- **Aim of the task**:
Return every entry exactly. Leave nothing out.
----- Stored data -----
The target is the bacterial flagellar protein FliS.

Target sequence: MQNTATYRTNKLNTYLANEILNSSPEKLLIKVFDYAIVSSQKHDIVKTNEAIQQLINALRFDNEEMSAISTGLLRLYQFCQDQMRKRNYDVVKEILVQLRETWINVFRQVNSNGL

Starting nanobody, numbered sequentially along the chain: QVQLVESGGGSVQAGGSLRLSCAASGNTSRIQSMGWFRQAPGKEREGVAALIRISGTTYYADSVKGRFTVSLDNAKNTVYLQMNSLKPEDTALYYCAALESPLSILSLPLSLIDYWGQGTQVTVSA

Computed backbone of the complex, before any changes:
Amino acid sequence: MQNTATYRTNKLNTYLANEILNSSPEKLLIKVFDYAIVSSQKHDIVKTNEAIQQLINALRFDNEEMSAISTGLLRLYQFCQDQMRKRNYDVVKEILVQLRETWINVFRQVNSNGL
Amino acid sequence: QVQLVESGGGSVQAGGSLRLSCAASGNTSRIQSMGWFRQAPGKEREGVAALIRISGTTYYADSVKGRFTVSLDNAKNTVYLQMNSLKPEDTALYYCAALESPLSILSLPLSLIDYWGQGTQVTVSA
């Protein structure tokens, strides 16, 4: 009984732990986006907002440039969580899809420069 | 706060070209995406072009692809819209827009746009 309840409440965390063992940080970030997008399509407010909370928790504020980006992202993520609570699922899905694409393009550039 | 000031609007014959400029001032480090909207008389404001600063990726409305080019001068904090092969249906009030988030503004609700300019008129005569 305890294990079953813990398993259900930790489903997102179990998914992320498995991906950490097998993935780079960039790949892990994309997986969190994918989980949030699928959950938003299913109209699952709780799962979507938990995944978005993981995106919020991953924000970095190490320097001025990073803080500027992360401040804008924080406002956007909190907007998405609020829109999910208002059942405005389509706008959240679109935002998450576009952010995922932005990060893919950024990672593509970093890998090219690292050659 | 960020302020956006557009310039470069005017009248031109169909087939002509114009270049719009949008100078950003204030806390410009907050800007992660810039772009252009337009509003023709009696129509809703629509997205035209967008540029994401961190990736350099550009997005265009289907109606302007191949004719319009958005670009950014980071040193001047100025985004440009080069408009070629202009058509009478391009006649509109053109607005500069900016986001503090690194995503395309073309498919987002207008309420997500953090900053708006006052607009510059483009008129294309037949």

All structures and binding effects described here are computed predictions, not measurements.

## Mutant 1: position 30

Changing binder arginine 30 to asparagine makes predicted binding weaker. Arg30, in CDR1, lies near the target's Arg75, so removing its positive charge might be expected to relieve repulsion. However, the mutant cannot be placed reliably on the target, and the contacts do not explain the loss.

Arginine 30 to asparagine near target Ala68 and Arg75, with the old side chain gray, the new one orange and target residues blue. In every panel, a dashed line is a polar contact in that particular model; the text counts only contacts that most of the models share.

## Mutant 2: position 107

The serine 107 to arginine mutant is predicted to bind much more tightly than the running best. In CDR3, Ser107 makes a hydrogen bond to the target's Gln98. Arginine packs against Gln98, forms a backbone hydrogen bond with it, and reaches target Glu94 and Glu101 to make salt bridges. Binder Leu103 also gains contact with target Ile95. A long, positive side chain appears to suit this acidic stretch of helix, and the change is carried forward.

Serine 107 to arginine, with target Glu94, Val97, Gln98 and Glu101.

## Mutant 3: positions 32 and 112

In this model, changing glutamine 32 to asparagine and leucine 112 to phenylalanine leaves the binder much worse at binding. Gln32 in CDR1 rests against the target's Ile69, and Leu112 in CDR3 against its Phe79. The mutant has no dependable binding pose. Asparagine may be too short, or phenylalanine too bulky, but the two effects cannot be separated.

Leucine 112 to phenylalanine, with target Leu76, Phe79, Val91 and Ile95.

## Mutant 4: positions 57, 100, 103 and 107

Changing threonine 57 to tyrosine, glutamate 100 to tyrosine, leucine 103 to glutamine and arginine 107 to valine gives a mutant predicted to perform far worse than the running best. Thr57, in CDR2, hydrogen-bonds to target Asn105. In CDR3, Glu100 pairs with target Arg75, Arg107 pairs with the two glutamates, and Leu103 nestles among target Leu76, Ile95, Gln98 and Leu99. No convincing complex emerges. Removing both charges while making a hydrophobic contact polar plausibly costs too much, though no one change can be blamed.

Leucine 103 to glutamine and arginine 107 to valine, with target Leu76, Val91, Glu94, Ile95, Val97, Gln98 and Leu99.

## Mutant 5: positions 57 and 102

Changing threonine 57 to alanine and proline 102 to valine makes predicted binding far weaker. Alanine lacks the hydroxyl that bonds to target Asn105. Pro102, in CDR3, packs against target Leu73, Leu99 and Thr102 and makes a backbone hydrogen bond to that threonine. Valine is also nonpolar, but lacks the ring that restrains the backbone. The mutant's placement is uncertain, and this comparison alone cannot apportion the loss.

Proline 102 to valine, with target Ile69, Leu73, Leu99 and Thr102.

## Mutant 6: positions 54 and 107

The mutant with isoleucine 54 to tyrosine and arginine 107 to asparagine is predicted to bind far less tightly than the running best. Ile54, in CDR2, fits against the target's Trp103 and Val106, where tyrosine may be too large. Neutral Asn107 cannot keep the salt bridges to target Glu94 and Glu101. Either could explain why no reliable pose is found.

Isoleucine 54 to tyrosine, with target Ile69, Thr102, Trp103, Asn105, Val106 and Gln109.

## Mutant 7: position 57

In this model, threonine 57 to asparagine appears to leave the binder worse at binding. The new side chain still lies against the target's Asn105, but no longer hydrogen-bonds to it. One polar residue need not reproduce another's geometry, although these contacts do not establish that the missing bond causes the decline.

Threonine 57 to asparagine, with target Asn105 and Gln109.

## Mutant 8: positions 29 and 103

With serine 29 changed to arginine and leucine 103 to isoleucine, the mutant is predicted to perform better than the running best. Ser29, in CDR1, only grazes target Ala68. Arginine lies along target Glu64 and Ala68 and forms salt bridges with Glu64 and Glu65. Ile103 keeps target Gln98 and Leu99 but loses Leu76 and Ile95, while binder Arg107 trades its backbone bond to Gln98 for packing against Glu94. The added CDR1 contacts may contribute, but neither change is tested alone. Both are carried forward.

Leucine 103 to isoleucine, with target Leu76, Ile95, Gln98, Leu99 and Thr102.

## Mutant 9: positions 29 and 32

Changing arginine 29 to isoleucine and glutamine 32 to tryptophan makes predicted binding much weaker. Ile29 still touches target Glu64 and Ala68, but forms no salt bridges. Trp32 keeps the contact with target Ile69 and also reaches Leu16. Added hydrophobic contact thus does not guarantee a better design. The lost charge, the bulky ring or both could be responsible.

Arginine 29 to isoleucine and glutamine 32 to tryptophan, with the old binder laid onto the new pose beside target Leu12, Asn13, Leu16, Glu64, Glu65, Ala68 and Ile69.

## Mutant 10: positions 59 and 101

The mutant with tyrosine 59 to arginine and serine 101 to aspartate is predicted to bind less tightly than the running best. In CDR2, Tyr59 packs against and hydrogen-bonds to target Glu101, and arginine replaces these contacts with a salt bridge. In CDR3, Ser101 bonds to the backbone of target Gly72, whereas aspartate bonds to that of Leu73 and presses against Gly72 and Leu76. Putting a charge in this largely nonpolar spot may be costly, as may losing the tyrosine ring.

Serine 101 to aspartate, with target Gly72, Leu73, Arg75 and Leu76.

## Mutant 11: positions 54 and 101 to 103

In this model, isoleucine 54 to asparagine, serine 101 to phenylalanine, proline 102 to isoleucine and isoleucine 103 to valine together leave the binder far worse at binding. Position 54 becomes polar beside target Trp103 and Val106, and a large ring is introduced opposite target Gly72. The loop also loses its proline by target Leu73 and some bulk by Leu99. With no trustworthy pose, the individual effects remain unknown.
-----
- **Task output**:
The target is the bacterial flagellar protein FliS.

Target sequence: MQNTATYRTNKLNTYLANEILNSSPEKLLIKVFDYAIVSSQKHDIVKTNEAIQQLINALRFDNEEMSAISTGLLRLYQFCQDQMRKRNYDVVKEILVQLRETWINVFRQVNSNGL

Starting nanobody, numbered sequentially along the chain: QVQLVESGGGSVQAGGSLRLSCAASGNTSRIQSMGWFRQAPGKEREGVAALIRISGTTYYADSVKGRFTVSLDNAKNTVYLQMNSLKPEDTALYYCAALESPLSILSLPLSLIDYWGQGTQVTVSA

Computed backbone of the complex, before any changes:
Amino acid sequence: MQNTATYRTNKLNTYLANEILNSSPEKLLIKVFDYAIVSSQKHDIVKTNEAIQQLINALRFDNEEMSAISTGLLRLYQFCQDQMRKRNYDVVKEILVQLRETWINVFRQVNSNGL
Amino acid sequence: QVQLVESGGGSVQAGGSLRLSCAASGNTSRIQSMGWFRQAPGKEREGVAALIRISGTTYYADSVKGRFTVSLDNAKNTVYLQMNSLKPEDTALYYCAALESPLSILSLPLSLIDYWGQGTQVTVSA
């Protein structure tokens, strides 16, 4: 009984732990986006907002440039969580899809420069 | 706060070209995406072009692809819209827009746009 309840409440965390063992940080970030997008399509407010909370928790504020980006992202993520609570699922899905694409393009550039 | 000031609007014959400029001032480090909207008389404001600063990726409305080019001068904090092969249906009030988030503004609700300019008129005569 305890294990079953813990398993259900930790489903997102179990998914992320498995991906950490097998993935780079960039790949892990994309997986969190994918989980949030699928959950938003299913109209699952709780799962979507938990995944978005993981995106919020991953924000970095190490320097001025990073803080500027992360401040804008924080406002956007909190907007998405609020829109999910208002059942405005389509706008959240679109935002998450576009952010995922932005990060893919950024990672593509970093890998090219690292050659 | 960020302020956006557009310039470069005017009248031109169909087939002509114009270049719009949008100078950003204030806390410009907050800007992660810039772009252009337009509003023709009696129509809703629509997205035209967008540029994401961190990736350099550009997005265009289907109606302007191949004719319009958005670009950014980071040193001047100025985004440009080069408009070629202009058509009478391009006649509109053109607005500069900016986001503090690194995503395309073309498919987002207008309420997500953090900053708006006052607009510059483009008129294309037949």

All structures and binding effects described here are computed predictions, not measurements.

## Mutant 1: position 30

Changing binder arginine 30 to asparagine makes predicted binding weaker. Arg30, in CDR1, lies near the target's Arg75, so removing its positive charge might be expected to relieve repulsion. However, the mutant cannot be placed reliably on the target, and the contacts do not explain the loss.

Arginine 30 to asparagine near target Ala68 and Arg75, with the old side chain gray, the new one orange and target residues blue. In every panel, a dashed line is a polar contact in that particular model; the text counts only contacts that most of the models share.

## Mutant 2: position 107

The serine 107 to arginine mutant is predicted to bind much more tightly than the running best. In CDR3, Ser107 makes a hydrogen bond to the target's Gln98. Arginine packs against Gln98, forms a backbone hydrogen bond with it, and reaches target Glu94 and Glu101 to make salt bridges. Binder Leu103 also gains contact with target Ile95. A long, positive side chain appears to suit this acidic stretch of helix, and the change is carried forward.

Serine 107 to arginine, with target Glu94, Val97, Gln98 and Glu101.

## Mutant 3: positions 32 and 112

In this model, changing glutamine 32 to asparagine and leucine 112 to phenylalanine leaves the binder much worse at binding. Gln32 in CDR1 rests against the target's Ile69, and Leu112 in CDR3 against its Phe79. The mutant has no dependable binding pose. Asparagine may be too short, or phenylalanine too bulky, but the two effects cannot be separated.

Leucine 112 to phenylalanine, with target Leu76, Phe79, Val91 and Ile95.

## Mutant 4: positions 57, 100, 103 and 107

Changing threonine 57 to tyrosine, glutamate 100 to tyrosine, leucine 103 to glutamine and arginine 107 to valine gives a mutant predicted to perform far worse than the running best. Thr57, in CDR2, hydrogen-bonds to target Asn105. In CDR3, Glu100 pairs with target Arg75, Arg107 pairs with the two glutamates, and Leu103 nestles among target Leu76, Ile95, Gln98 and Leu99. No convincing complex emerges. Removing both charges while making a hydrophobic contact polar plausibly costs too much, though no one change can be blamed.

Leucine 103 to glutamine and arginine 107 to valine, with target Leu76, Val91, Glu94, Ile95, Val97, Gln98 and Leu99.

## Mutant 5: positions 57 and 102

Changing threonine 57 to alanine and proline 102 to valine makes predicted binding far weaker. Alanine lacks the hydroxyl that bonds to target Asn105. Pro102, in CDR3, packs against target Leu73, Leu99 and Thr102 and makes a backbone hydrogen bond to that threonine. Valine is also nonpolar, but lacks the ring that restrains the backbone. The mutant's placement is uncertain, and this comparison alone cannot apportion the loss.

Proline 102 to valine, with target Ile69, Leu73, Leu99 and Thr102.

## Mutant 6: positions 54 and 107

The mutant with isoleucine 54 to tyrosine and arginine 107 to asparagine is predicted to bind far less tightly than the running best. Ile54, in CDR2, fits against the target's Trp103 and Val106, where tyrosine may be too large. Neutral Asn107 cannot keep the salt bridges to target Glu94 and Glu101. Either could explain why no reliable pose is found.

Isoleucine 54 to tyrosine, with target Ile69, Thr102, Trp103, Asn105, Val106 and Gln109.

## Mutant 7: position 57

In this model, threonine 57 to asparagine appears to leave the binder worse at binding. The new side chain still lies against the target's Asn105, but no longer hydrogen-bonds to it. One polar residue need not reproduce another's geometry, although these contacts do not establish that the missing bond causes the decline.

Threonine 57 to asparagine, with target Asn105 and Gln109.

## Mutant 8: positions 29 and 103

With serine 29 changed to arginine and leucine 103 to isoleucine, the mutant is predicted to perform better than the running best. Ser29, in CDR1, only grazes target Ala68. Arginine lies along target Glu64 and Ala68 and forms salt bridges with Glu64 and Glu65. Ile103 keeps target Gln98 and Leu99 but loses Leu76 and Ile95, while binder Arg107 trades its backbone bond to Gln98 for packing against Glu94. The added CDR1 contacts may contribute, but neither change is tested alone. Both are carried forward.

Leucine 103 to isoleucine, with target Leu76, Ile95, Gln98, Leu99 and Thr102.

## Mutant 9: positions 29 and 32

Changing arginine 29 to isoleucine and glutamine 32 to tryptophan makes predicted binding much weaker. Ile29 still touches target Glu64 and Ala68, but forms no salt bridges. Trp32 keeps the contact with target Ile69 and also reaches Leu16. Added hydrophobic contact thus does not guarantee a better design. The lost charge, the bulky ring or both could be responsible.

Arginine 29 to isoleucine and glutamine 32 to tryptophan, with the old binder laid onto the new pose beside target Leu12, Asn13, Leu16, Glu64, Glu65, Ala68 and Ile69.

## Mutant 10: positions 59 and 101

The mutant with tyrosine 59 to arginine and serine 101 to aspartate is predicted to bind less tightly than the running best. In CDR2, Tyr59 packs against and hydrogen-bonds to target Glu101, and arginine replaces these contacts with a salt bridge. In CDR3, Ser101 bonds to the backbone of target Gly72, whereas aspartate bonds to that of Leu73 and presses against Gly72 and Leu76. Putting a charge in this largely nonpolar spot may be costly, as may losing the tyrosine ring.

Serine 101 to aspartate, with target Gly72, Leu73, Arg75 and Leu76.

## Mutant 11: positions 54 and 101 to 103

In this model, isoleucine 54 to asparagine, serine 101 to phenylalanine, proline 102 to isoleucine and isoleucine 103 to valine together leave the binder far worse at binding. Position 54 becomes polar beside target Trp103 and Val106, and a large ring is introduced opposite target Gly72. The loop also loses its proline by target Leu73 and some bulk by Leu99. With no trustworthy pose, the individual effects remain unknown.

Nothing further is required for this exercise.